▶ _Excerpted data_
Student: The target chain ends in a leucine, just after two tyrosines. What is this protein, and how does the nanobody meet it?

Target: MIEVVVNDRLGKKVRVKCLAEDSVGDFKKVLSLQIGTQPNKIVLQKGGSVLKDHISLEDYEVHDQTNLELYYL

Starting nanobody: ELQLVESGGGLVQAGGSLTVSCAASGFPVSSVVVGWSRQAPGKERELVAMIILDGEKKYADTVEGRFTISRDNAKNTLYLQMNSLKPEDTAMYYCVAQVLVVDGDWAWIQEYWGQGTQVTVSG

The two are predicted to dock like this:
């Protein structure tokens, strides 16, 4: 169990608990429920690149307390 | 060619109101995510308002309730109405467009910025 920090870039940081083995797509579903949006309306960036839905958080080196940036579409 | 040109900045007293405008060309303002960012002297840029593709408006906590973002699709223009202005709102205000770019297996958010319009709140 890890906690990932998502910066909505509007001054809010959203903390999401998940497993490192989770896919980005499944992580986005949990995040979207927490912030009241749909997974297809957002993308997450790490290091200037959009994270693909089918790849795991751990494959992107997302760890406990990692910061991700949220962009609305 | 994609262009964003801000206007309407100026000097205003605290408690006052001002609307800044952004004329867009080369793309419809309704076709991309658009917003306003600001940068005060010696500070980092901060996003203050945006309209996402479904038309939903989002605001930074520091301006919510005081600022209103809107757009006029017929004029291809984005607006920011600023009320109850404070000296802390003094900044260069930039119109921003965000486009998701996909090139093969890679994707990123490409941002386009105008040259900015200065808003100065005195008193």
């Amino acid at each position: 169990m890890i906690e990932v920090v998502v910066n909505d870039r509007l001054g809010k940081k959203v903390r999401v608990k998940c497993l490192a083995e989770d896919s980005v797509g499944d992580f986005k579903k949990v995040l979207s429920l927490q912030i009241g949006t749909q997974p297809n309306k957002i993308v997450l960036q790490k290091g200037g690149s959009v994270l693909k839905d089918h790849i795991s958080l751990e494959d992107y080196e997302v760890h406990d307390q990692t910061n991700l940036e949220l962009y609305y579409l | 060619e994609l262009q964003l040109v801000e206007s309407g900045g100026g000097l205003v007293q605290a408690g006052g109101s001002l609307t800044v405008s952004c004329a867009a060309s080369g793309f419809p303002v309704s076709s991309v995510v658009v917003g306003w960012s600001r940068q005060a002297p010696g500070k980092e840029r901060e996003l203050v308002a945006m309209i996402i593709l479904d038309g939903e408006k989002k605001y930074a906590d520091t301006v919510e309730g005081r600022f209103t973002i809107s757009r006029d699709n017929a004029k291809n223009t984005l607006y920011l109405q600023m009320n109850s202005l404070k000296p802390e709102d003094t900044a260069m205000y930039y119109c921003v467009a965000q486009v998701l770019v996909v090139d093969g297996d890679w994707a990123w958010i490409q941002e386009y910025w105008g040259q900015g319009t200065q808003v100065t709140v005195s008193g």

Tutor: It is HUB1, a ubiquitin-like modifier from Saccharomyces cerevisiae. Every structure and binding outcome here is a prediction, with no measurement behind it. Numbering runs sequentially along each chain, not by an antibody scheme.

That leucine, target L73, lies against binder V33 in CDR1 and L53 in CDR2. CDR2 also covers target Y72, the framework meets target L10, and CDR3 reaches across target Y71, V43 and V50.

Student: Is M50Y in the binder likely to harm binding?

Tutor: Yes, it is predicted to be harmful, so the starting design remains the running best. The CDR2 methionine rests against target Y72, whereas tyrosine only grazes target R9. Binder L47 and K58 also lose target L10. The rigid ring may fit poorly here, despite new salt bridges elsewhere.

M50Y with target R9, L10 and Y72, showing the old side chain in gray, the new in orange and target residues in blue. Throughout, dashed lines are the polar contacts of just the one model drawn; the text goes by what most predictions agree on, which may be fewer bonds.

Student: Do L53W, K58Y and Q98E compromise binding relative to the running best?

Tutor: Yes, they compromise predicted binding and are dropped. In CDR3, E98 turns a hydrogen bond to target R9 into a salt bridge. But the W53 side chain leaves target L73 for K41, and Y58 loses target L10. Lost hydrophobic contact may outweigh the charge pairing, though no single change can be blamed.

...

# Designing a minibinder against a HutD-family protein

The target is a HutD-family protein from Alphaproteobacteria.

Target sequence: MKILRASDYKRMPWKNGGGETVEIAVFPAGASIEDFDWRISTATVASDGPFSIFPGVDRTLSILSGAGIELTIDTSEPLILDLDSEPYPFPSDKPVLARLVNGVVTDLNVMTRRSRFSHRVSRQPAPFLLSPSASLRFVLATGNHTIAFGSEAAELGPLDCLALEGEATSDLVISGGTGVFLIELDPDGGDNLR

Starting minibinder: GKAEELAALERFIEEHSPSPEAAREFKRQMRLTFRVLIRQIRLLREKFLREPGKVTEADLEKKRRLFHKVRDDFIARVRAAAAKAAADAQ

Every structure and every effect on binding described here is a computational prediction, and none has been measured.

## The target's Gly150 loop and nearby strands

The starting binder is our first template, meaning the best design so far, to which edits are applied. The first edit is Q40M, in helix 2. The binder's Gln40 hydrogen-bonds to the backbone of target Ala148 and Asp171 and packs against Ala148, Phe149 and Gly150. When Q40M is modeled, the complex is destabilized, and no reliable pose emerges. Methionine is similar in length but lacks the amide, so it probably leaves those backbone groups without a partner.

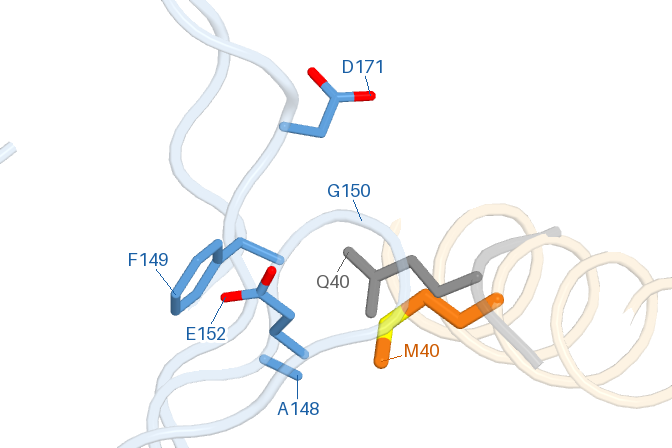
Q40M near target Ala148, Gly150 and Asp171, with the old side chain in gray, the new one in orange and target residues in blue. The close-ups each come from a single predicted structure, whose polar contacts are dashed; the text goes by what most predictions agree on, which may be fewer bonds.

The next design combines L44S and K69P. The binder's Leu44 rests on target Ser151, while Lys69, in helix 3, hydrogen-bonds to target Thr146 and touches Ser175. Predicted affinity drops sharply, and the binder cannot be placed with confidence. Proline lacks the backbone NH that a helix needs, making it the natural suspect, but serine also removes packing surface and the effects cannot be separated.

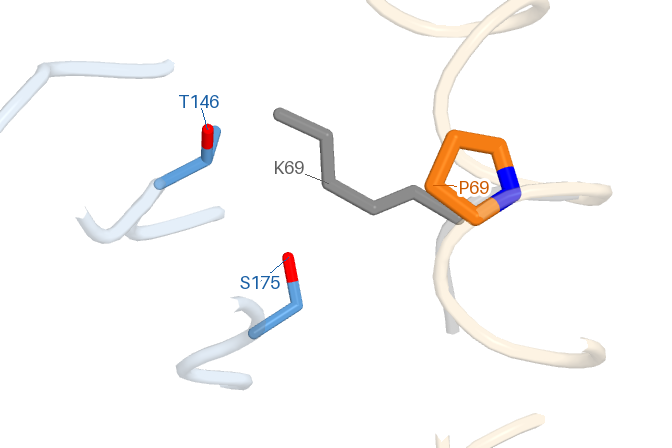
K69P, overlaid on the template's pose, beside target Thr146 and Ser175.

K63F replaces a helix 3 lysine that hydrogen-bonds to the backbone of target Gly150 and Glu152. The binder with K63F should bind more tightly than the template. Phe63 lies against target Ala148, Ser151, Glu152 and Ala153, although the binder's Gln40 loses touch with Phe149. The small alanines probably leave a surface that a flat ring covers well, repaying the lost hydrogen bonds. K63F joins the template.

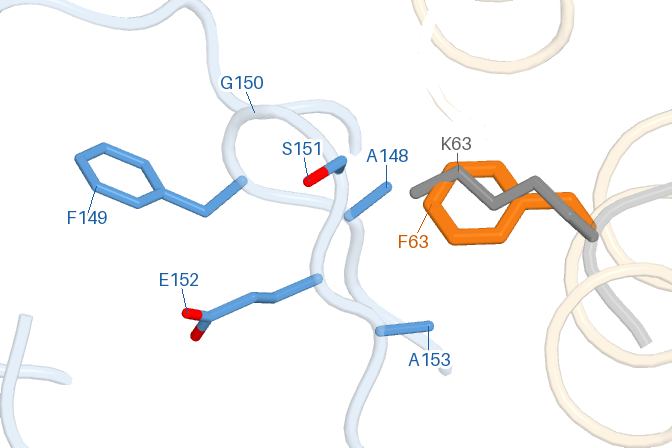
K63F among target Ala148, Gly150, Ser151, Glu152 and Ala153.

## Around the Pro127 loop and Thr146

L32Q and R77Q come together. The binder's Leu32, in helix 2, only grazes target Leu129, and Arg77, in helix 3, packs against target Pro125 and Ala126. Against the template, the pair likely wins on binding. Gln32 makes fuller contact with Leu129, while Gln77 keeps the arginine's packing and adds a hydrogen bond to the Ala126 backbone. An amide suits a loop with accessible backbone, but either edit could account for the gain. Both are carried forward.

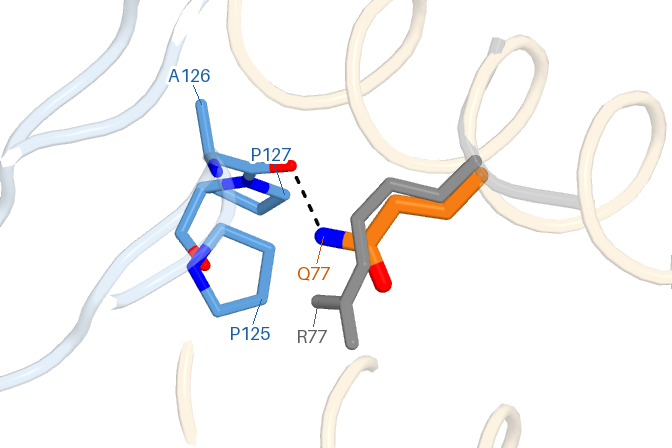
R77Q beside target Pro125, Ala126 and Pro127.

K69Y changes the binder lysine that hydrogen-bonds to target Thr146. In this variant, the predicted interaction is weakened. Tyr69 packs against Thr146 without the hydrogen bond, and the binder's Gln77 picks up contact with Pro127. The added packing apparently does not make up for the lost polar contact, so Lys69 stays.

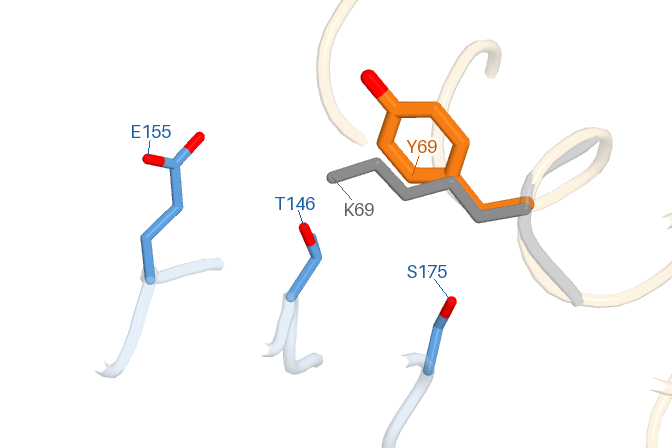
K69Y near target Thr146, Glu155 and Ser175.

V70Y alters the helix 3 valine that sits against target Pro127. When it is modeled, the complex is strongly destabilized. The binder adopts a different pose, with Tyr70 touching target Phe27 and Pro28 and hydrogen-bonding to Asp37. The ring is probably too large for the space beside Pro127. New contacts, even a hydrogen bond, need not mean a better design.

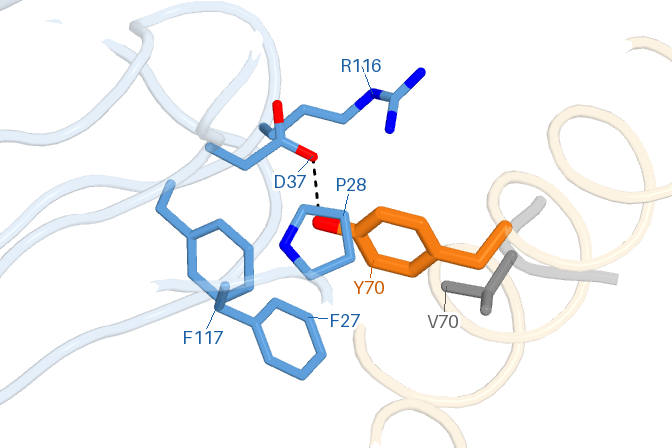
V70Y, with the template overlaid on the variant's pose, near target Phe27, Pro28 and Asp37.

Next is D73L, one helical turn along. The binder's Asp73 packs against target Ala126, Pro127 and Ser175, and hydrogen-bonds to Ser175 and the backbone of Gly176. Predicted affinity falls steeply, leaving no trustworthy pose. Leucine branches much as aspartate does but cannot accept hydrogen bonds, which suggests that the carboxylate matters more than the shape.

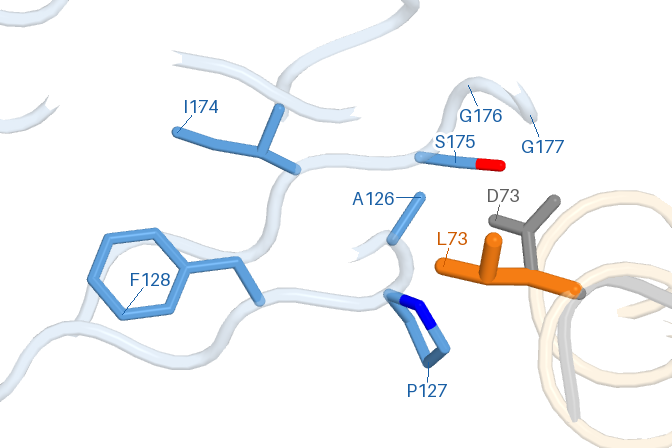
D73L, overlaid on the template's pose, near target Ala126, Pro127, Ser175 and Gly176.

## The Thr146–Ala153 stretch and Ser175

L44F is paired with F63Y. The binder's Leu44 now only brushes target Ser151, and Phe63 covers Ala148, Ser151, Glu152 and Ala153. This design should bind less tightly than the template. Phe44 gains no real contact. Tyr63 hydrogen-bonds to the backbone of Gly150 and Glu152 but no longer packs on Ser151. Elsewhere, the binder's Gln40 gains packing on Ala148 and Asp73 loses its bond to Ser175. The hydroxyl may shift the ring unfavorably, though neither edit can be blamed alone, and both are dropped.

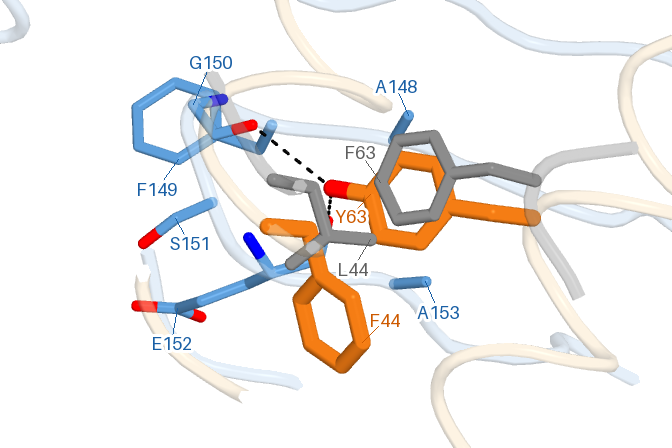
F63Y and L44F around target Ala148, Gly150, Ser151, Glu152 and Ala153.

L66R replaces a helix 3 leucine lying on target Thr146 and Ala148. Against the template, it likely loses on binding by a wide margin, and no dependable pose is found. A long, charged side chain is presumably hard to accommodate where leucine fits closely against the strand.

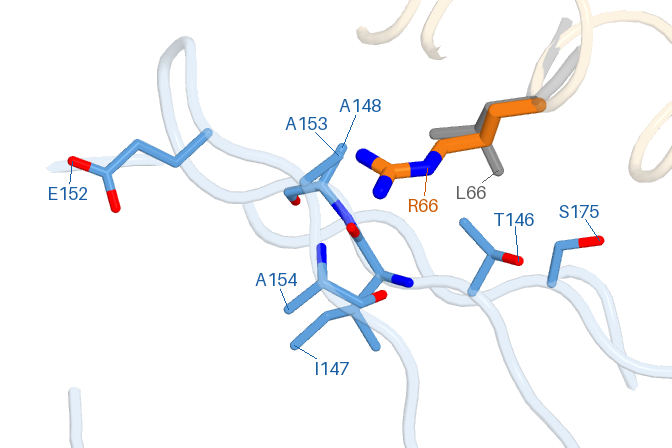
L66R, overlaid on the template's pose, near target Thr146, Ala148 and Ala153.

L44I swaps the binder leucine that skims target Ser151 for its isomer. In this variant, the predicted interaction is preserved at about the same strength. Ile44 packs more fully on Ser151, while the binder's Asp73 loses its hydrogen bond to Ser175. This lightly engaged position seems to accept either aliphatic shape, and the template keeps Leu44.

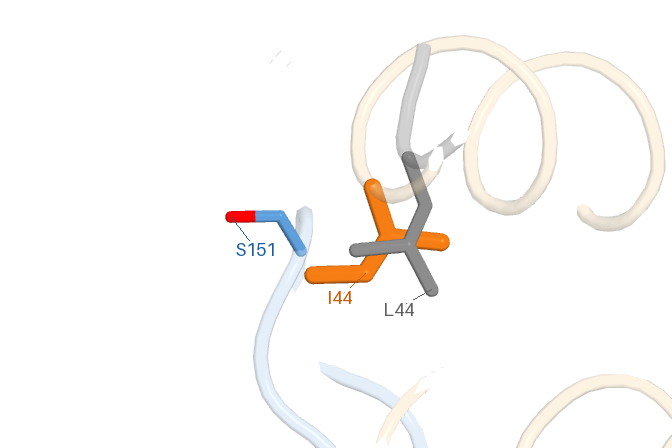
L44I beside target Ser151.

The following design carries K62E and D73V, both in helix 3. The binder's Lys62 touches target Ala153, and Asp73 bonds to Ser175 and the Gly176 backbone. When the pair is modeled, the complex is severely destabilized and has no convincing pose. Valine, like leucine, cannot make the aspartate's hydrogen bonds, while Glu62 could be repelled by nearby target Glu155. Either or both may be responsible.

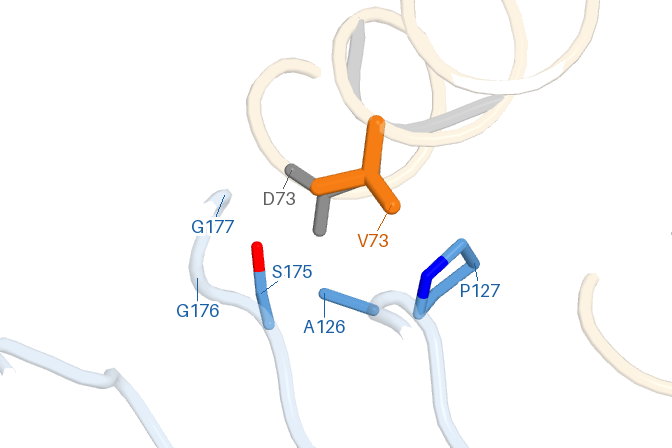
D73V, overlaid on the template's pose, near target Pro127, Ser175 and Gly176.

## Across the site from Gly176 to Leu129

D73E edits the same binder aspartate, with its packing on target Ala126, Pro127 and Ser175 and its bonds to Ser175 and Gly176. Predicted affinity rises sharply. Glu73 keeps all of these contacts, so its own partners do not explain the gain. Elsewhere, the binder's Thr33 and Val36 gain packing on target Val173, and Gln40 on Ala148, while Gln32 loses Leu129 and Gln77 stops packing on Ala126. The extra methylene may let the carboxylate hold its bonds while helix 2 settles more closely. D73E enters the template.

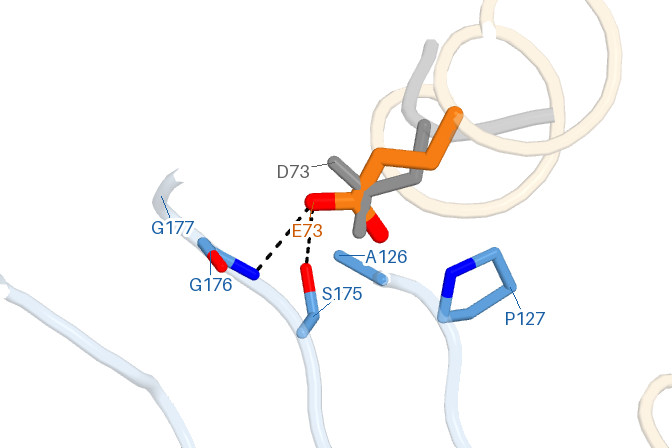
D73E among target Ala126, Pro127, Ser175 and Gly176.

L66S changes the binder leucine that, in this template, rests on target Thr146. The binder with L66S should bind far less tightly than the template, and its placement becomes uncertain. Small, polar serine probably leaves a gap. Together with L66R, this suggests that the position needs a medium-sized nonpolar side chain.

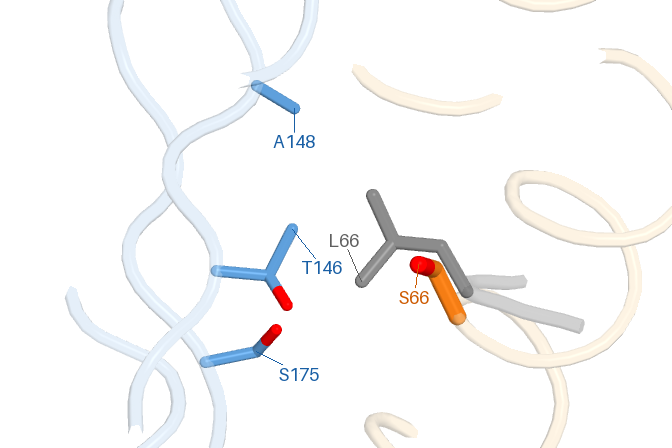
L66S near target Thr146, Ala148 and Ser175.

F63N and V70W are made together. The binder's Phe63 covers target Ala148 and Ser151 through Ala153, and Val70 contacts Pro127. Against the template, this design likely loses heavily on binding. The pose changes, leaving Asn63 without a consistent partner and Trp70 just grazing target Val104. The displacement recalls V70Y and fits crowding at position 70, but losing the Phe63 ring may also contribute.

---

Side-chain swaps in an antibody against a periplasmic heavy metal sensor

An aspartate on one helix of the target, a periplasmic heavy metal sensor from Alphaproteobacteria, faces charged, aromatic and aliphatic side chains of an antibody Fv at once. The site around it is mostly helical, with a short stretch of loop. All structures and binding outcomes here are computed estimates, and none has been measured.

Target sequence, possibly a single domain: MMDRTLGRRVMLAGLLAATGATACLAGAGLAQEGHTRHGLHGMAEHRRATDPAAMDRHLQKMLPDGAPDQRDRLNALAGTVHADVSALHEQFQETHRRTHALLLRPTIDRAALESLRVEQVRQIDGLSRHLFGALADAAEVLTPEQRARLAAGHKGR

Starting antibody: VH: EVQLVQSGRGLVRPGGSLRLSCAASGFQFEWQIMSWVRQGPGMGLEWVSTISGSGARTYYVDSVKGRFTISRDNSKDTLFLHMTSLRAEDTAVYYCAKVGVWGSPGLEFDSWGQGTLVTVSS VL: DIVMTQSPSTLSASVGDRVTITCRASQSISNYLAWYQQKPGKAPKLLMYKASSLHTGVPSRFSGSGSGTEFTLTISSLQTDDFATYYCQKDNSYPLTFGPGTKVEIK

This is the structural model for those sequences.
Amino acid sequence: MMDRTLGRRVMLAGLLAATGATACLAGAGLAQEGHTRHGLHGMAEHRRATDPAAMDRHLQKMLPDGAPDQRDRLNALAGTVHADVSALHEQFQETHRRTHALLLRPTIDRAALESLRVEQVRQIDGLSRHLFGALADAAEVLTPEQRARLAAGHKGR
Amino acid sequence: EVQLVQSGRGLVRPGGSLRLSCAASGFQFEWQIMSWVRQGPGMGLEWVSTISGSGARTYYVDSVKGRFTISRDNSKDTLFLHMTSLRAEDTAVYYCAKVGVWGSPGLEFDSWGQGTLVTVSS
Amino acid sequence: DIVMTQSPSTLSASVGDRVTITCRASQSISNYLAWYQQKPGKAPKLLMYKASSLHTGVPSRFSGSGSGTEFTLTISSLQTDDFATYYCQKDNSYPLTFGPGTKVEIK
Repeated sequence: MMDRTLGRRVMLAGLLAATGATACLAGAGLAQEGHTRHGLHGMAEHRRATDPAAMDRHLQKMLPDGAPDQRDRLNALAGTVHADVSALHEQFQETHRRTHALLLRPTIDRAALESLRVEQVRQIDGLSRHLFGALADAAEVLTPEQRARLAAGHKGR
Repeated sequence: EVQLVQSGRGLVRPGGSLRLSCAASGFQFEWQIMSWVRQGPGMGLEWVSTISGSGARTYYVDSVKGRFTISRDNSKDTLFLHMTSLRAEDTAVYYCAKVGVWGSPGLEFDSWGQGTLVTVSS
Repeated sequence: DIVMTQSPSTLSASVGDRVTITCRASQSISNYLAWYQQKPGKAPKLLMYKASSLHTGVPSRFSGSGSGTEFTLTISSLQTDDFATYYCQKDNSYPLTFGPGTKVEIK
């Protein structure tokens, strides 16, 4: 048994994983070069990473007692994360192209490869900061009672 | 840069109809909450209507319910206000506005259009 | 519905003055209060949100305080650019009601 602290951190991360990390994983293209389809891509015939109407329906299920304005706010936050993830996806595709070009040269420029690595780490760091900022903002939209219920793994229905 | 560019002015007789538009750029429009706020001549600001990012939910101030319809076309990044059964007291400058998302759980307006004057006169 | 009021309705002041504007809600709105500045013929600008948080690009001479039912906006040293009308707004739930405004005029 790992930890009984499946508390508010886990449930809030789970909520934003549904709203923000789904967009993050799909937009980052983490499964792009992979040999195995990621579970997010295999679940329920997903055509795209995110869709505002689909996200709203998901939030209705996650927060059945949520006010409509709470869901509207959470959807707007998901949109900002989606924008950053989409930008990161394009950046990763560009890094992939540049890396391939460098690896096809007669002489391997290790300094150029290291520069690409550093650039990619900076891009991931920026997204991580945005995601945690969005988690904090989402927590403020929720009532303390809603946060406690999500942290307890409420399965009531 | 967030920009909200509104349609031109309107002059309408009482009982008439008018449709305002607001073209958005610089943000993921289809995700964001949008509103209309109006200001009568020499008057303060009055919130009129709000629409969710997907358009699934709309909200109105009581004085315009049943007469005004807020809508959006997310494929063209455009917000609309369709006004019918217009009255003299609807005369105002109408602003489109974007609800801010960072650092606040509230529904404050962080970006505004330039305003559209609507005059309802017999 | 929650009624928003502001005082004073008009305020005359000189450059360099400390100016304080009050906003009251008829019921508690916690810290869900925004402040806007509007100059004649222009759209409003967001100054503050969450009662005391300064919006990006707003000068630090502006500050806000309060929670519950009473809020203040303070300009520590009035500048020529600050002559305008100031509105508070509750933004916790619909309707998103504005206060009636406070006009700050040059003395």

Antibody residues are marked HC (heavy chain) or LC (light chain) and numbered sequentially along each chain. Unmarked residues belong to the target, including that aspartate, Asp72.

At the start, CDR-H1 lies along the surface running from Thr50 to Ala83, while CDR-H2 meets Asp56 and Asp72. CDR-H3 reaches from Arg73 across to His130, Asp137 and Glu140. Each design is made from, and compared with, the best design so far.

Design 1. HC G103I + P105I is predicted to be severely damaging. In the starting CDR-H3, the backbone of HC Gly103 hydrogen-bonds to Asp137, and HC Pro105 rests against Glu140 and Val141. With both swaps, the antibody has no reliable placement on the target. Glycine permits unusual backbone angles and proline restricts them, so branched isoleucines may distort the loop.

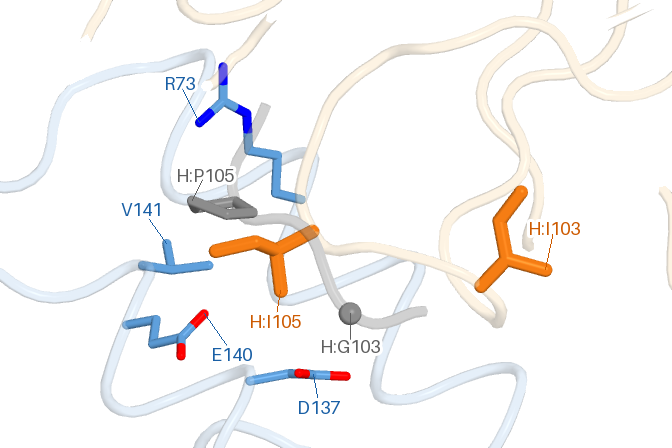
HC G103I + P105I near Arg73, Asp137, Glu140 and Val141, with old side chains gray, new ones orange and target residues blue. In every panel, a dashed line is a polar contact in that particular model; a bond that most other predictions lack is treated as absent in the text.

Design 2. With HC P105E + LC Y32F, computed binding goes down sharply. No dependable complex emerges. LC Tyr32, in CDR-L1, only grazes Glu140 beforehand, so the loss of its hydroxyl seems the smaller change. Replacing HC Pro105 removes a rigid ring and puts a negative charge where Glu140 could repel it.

▶ _Instructions to follow_
Your answer should be each line of the data that contains the word "none", copied as it stands.

▶ _Answer section_
Every structure and every effect on binding described here is a computational prediction, and none has been measured.
An aspartate on one helix of the target, a periplasmic heavy metal sensor from Alphaproteobacteria, faces charged, aromatic and aliphatic side chains of an antibody Fv at once. The site around it is mostly helical, with a short stretch of loop. All structures and binding outcomes here are computed estimates, and none has been measured.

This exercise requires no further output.